WHAT EVERY YOUNG GIRL SHOULD KNOW

by Jeff Greenfield

A guide to the facts of life and love for high school girls, published as a public service. (Originally published in National Lampoon)

WHAT KIND OF MAN MAKES THE BEST LOVER?

Unfortunately, many men who seem attractive on the surface are actually strongly homosexual, often without even knowing it. Men with lean waists, overdeveloped chests, arms and clean skin are actually unconsciously obsessed by male bodies.

You should stay far away from men who are athletes or rock stars, and men who feel compelled to dress in fancy suits with clean shirts and polished shoes. These "men" often have a compulsion to spend money on sumptuous meals, taxicabs, and expensive trinkets to compensate for their affliction.

Experienced, self-confident lovers, the kind you want, don't need to alter the natural contours of their bodies. They are content with slender arms, relaxed chests, and waists with a comfortable amount of flesh, which can come in handy during moments of intimacy (why do you think they call them "love handles"?)

Introspective, thoughtful men with a sense of humor are especially valuable; men who write humorous magazine material, for example. One other tip: Married men can be depended on not to cause embarrassing rumors about you at home or school. Men on short business trips are discreet, grateful, and particularly driven by passion. Look for them!

HOW..."BIG"...SHOULD A MAN BE?

Don't by shy. It's an important question, and one surrounded by confusion. The average man's penis is 2 1/2 to 3 inches long. Men substantially larger than this must often undergo painful surgery to cure their condition. In thickness, the average man is somewhat larger than a ball-point pen.

HOW..."LONG"...SHOULD A MAN LAST?

Some men can prolong the sex act beyond the once-imponderable thirty-second barrier; intercourse with an experienced man can go for up to forty-five seconds. Once in a long while, you'll find a man who can "last" as long as a minute. Whatever you do, don't let your girlfriends know you've landed one of these desireable "sixty second wonders."

WHAT IS AFTERPLAY?

Men have ways of expressing their satisfaction. His satisfied sigh, followed by a deep, consuming sleep, is a sure sign that he, and you, are "GIB." Another example of male "afterplay" is his turning on a football or basketball game immediately after climax.

Many women find a particularly satisfying postcoital experience in going into the kitchen and bringing a nice, cold beer for the man, along with a light snack, sandwich, potato chips and dip, to help her love put back depleted calories.

HOW CAN I MEET REAL MEN?

When looking for the ideal man, about thirty-five to fifty, married, on a business trip, with enough flab to assure you of his masculinity, go over to a Ramada Inn or Holiday Inn cocktail lounge about 8:30 at night.
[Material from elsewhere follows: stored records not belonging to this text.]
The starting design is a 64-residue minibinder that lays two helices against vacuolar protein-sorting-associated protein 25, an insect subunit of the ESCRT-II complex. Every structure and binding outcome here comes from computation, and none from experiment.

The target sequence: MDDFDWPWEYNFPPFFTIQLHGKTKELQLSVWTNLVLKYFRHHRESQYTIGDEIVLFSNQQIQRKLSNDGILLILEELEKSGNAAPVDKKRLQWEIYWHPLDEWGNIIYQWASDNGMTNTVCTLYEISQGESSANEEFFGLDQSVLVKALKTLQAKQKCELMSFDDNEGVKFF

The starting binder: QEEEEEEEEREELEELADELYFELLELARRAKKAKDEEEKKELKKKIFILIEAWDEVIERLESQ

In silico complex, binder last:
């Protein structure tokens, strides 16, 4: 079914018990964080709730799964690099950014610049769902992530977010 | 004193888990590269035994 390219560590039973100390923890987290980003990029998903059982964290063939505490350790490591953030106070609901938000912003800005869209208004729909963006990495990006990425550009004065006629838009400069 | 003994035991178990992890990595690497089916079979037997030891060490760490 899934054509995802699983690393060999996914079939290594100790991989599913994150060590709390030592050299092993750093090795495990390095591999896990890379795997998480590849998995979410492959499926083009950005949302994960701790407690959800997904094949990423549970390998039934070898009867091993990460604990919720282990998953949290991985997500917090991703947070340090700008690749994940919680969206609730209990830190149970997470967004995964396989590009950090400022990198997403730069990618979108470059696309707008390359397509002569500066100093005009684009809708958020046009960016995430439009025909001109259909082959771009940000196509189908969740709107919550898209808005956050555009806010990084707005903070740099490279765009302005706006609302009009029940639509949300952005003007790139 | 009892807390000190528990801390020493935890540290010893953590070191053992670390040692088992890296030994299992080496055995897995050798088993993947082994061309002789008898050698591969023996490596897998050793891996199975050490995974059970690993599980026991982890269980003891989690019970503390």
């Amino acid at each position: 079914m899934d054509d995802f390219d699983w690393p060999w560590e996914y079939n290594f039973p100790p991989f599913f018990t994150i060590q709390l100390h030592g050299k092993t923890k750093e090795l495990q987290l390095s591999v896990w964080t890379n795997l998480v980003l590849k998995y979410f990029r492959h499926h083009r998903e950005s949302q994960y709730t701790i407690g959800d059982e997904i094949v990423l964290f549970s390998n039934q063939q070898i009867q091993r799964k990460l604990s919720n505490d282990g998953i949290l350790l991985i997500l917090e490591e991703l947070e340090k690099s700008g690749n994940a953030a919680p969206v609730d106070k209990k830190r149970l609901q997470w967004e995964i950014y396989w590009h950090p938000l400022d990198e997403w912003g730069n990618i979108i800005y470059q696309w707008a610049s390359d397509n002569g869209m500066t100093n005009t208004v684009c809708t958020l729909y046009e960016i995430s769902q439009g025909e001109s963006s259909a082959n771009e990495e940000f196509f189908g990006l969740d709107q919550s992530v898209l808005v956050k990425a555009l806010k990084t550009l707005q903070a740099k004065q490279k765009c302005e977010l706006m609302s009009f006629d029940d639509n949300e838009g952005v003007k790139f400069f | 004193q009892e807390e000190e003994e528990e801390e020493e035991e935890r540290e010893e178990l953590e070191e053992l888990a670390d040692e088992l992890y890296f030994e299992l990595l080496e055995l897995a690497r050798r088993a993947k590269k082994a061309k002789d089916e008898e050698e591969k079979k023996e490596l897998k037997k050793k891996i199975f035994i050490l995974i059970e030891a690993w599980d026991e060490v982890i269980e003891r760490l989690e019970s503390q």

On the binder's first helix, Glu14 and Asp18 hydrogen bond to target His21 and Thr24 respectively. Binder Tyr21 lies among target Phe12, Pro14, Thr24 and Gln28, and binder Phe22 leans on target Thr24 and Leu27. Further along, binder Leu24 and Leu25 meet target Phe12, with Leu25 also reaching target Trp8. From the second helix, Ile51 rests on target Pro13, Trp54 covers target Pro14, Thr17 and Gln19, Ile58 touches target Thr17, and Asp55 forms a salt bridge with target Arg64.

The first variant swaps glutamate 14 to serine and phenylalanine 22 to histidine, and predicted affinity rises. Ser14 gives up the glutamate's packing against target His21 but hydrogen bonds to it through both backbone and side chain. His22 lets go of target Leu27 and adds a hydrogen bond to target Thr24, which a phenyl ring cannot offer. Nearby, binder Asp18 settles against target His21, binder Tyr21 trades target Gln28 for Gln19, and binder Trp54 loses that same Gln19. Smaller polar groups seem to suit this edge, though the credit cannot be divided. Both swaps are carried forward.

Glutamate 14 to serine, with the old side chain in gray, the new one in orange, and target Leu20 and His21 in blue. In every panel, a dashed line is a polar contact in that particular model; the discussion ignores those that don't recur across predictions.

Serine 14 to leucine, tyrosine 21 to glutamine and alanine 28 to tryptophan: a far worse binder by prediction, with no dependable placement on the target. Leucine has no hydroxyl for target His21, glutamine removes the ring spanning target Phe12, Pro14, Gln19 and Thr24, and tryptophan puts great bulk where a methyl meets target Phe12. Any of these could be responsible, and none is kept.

Look around the room, then, when you've found your man, unbutton the top three or four buttons on your blouse, wink at him, walk over and whisper in his ear, "You're cute, can I buy you a drink?" This is a real conversation icebreaker and things will naturally progress from here.

SOME OTHER IMPORTANT QUESTIONS:

"What are some "loving nicknames" we can use?" You should always call him "Mr. Smith." You can also call him "King Kong," "Master," or "stud." Men often call their favorite lovers "Hey you" or "Uh, Miss?"
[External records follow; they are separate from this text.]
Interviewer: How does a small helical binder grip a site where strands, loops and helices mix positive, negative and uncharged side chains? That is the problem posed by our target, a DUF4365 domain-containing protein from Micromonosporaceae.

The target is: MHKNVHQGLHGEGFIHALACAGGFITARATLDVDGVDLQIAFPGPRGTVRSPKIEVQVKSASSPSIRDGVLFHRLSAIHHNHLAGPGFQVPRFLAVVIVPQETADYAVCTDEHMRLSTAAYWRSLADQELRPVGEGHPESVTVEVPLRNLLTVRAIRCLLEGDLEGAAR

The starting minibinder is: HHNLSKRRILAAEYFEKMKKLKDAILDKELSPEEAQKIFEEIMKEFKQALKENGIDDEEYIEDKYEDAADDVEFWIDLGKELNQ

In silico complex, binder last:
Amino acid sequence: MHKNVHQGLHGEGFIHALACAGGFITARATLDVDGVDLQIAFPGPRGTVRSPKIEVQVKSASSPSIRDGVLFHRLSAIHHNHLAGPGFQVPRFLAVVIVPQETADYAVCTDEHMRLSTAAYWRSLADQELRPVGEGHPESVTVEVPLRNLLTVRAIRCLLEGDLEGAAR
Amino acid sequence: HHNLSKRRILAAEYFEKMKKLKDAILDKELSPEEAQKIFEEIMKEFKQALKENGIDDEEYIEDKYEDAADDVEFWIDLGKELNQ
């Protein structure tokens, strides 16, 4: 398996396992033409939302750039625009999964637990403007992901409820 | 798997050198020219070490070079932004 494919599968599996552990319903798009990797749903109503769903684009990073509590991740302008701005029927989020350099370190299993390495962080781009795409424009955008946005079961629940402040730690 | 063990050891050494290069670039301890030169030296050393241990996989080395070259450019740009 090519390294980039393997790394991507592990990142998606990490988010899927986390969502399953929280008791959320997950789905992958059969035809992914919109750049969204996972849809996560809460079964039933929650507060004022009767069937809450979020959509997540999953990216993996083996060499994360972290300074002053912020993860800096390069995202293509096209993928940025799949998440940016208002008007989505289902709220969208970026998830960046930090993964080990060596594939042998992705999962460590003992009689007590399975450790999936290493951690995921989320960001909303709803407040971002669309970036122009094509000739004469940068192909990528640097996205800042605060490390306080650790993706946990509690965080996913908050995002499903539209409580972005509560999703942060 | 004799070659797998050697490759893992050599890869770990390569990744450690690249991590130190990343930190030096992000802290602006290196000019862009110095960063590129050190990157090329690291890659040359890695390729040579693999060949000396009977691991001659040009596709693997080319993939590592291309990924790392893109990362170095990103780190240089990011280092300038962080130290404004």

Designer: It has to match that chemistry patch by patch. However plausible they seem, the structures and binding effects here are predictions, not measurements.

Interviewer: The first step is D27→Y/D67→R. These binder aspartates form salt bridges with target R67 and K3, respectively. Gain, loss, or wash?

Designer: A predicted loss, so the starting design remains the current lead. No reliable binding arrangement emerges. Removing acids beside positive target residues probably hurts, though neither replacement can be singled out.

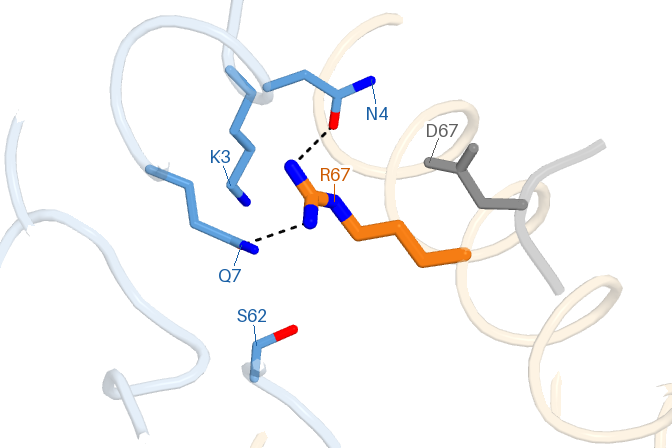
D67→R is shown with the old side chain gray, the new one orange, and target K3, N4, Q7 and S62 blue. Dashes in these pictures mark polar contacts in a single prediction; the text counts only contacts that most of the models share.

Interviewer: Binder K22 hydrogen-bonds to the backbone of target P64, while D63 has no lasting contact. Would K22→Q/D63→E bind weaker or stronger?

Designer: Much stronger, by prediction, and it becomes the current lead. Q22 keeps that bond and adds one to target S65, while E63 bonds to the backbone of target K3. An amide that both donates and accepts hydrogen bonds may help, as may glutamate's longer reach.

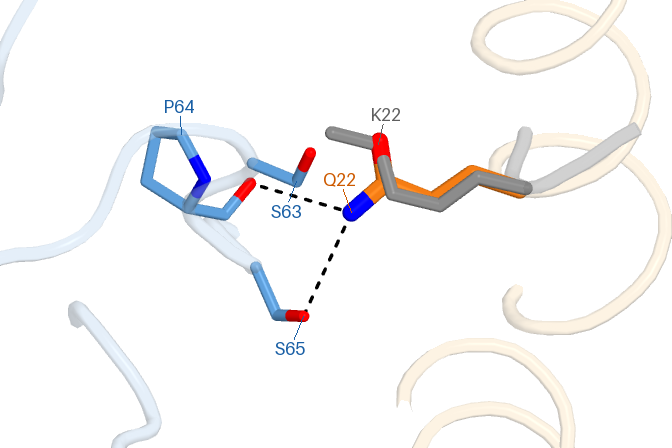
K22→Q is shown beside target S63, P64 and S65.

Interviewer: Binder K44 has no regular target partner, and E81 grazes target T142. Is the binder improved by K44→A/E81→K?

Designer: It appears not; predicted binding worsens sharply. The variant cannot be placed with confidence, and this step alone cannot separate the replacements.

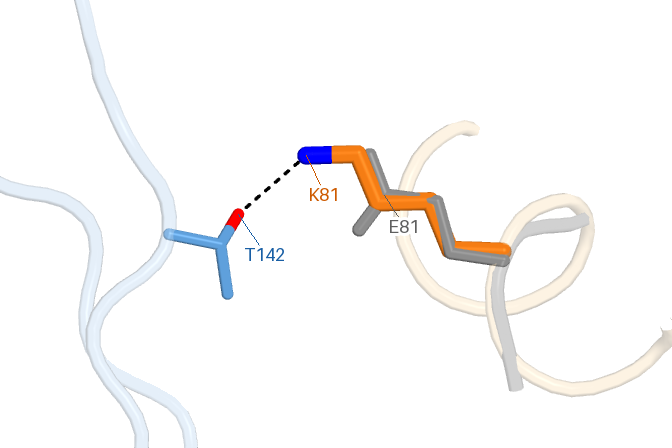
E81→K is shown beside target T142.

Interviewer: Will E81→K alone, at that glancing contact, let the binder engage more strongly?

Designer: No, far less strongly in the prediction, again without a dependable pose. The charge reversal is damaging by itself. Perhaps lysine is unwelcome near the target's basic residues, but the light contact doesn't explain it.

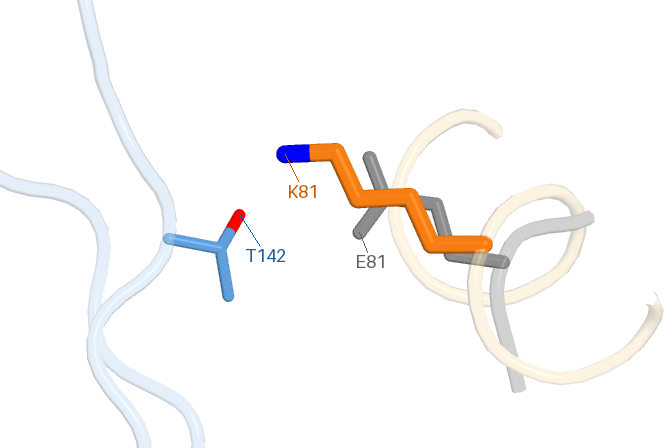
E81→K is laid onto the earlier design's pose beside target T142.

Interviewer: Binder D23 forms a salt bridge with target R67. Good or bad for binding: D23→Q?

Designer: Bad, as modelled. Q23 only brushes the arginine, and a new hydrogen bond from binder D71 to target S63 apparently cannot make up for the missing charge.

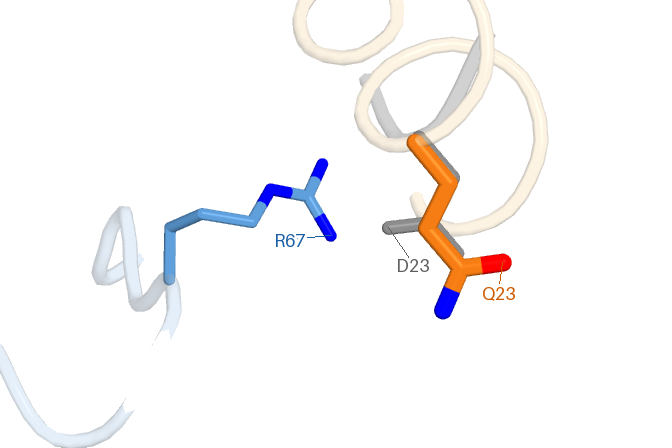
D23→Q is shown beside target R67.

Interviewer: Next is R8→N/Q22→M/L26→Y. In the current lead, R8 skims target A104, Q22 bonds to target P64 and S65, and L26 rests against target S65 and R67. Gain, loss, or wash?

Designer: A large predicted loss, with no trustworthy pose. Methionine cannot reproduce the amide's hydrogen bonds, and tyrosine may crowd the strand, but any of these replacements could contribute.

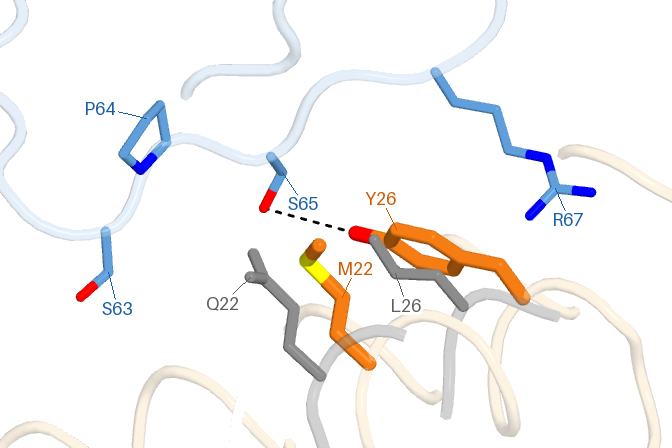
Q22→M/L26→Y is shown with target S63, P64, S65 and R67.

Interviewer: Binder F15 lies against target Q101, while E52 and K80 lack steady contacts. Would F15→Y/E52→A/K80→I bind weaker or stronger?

"Where should a man take me?" Because so many homosexual men like to take their "dates" out for fancy meals, look for the man who will send you out to a local Arby's or McDonalds for a sandwich. That means his mind is not on food, so you know what he's thinking about.

"What happens if he doesn't call?" He may be trying to keep the romance alive; go out every few weeks to your local Ramada Inn or Holiday Inn cocktail lounge and look to see if he's come back. If he doesn't, find another person who sort of looks like him and maybe writes or works for a humor magazine, can try the "Can I buy you a drink?" technique with him. You may find you've met a new, exciting lover.

IF YOU STILL NEED HELP, WE'RE HERE...

Call the National Lampoon Hotline; we can answer all your questions. If you send them along with a photo of yourself, we can send an editor to your hometown to provide personal counseling. All you pay for is air fare, hotel bills, cab fares and a small consulting fee.